STRABAG hat gut lachen

Der österreichische Baukonzern STRABAG gab seine Zahlen zum 1. Halbjahr 2011 bekannt und konnte schwarze Zahlen vorweisen. Grund hierfür war die anziehende Bauwirtschaft in Deutschland, Polen und Skandinavien.

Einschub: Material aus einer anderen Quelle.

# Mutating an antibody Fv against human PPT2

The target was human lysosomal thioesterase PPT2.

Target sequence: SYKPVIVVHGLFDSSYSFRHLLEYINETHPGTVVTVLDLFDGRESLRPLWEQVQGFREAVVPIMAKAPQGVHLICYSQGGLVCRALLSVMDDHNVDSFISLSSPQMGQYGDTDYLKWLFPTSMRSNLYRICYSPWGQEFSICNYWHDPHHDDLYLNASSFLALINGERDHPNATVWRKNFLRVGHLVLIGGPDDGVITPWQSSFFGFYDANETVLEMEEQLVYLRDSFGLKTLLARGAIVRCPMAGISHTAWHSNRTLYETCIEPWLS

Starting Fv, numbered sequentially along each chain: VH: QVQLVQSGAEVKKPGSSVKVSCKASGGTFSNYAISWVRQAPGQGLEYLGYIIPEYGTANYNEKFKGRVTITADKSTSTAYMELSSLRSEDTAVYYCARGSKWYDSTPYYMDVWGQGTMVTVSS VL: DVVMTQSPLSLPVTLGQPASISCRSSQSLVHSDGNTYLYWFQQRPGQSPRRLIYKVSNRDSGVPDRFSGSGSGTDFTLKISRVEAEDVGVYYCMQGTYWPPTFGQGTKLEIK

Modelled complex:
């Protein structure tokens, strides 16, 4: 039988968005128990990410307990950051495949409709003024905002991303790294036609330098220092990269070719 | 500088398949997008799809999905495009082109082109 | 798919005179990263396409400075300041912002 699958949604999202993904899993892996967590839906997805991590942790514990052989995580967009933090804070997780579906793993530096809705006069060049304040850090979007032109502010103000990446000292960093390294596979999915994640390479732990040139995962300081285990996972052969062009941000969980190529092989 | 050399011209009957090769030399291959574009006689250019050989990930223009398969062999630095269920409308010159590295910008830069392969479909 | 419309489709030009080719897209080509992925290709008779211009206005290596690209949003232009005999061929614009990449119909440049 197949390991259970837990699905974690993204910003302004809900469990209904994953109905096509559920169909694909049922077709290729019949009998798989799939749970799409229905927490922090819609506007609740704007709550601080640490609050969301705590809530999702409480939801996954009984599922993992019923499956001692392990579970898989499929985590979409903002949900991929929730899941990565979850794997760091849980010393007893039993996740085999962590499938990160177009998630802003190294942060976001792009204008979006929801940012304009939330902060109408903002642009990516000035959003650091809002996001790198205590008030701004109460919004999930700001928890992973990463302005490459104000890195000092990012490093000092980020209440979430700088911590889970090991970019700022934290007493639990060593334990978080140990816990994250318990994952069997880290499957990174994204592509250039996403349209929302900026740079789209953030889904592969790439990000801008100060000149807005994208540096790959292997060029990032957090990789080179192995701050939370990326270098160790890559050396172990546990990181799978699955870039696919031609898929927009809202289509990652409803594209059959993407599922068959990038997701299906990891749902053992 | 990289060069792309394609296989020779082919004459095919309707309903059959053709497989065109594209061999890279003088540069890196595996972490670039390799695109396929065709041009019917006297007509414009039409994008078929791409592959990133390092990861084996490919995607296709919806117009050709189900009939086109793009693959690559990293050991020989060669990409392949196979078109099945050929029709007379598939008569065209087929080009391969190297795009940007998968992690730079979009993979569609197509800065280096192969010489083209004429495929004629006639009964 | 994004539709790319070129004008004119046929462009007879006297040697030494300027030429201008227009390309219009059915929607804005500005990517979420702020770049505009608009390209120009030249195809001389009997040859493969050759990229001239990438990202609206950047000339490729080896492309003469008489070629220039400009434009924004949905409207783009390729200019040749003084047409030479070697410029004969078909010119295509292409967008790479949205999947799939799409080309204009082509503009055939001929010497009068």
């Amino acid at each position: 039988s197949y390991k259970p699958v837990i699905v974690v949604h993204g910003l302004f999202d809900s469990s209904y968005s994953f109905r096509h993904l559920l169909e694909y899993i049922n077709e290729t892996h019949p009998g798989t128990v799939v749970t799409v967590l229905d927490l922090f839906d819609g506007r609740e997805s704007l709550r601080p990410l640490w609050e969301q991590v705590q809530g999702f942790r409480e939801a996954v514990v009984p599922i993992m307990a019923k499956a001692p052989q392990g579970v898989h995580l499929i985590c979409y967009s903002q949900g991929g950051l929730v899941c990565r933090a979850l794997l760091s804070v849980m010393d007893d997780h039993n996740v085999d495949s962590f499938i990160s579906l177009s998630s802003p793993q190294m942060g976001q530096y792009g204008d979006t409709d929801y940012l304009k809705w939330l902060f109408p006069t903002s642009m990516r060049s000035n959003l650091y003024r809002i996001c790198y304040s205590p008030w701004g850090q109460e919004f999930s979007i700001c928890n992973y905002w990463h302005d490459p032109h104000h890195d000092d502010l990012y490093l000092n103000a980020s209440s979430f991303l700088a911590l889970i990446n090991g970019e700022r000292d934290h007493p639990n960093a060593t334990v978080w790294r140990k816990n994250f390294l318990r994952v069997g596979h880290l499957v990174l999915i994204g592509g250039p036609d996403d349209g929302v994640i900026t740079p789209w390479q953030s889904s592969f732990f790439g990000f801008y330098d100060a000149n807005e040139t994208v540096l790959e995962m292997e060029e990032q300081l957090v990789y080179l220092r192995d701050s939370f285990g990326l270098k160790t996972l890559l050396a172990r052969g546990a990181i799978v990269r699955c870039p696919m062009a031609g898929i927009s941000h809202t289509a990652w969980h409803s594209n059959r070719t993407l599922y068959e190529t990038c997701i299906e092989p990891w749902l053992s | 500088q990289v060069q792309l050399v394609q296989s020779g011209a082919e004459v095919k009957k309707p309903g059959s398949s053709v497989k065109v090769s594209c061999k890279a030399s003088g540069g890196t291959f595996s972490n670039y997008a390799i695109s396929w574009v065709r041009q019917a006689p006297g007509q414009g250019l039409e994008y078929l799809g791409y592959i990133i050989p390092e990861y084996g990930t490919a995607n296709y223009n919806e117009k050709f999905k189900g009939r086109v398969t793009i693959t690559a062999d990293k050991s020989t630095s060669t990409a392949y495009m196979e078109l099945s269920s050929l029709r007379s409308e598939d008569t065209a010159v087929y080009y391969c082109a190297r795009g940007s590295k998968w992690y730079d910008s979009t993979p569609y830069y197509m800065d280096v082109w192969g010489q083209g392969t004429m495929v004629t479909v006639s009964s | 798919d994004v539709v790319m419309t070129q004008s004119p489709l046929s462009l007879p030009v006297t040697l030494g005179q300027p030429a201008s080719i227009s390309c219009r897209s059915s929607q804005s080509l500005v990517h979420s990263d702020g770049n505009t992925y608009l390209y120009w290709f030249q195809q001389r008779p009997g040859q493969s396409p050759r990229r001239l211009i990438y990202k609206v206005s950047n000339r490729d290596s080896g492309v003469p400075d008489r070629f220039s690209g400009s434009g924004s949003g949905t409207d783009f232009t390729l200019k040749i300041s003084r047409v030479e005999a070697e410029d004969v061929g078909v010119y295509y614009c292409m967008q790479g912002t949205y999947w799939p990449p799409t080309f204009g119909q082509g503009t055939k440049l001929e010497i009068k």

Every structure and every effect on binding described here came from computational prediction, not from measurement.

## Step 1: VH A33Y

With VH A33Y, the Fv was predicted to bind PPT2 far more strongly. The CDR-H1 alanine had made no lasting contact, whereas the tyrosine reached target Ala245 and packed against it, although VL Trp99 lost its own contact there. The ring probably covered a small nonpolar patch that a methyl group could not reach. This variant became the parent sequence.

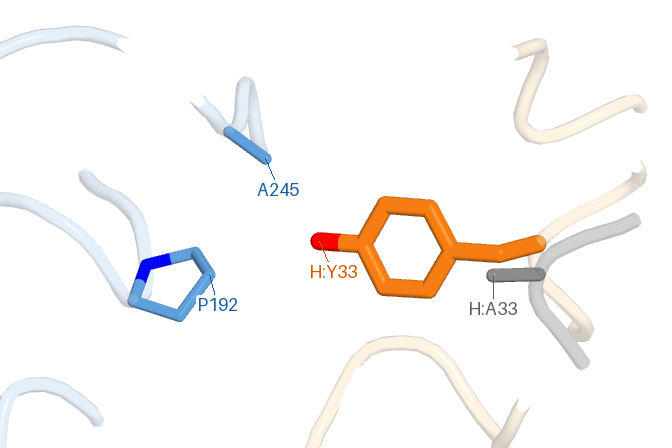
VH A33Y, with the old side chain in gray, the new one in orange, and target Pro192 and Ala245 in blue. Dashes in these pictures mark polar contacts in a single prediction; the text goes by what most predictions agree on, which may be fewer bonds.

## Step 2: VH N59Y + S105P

In allen Bereichen wurde ein Zuwachs erzielt. Gegenüber dem Vorjahr erhöhte man seine Leistung um 17% auf 6,14 Mrd. Euro. Der Konzernumsatz stieg um 18% auf 5,92 Mrd. Euro von zuvor 5,03 Mrd. Euro. Ebenso das EBITDA, wo es im 1. Halbjahr um 6% auf 197,2 Mio. Euro nach oben ging. Beim EBIT ging es von -10,4 Mio. Euro im Vorjahr hoch auf 16,7 Mio. Euro. Somit wurde erstmals in der Firmengeschichte die Gewinnschwelle bereits im 2. Quartal erreicht. Dies war sonst erst im 3. Quartal der Fall. Nachdem man im Vergleichszeitraum des Vorjahres noch mit -17,1 Mio. Euro ein negatives Ergebnis ausweisen musste, belief sich der Gewinn vor Steuern nun auf 12,5 Mio. Euro.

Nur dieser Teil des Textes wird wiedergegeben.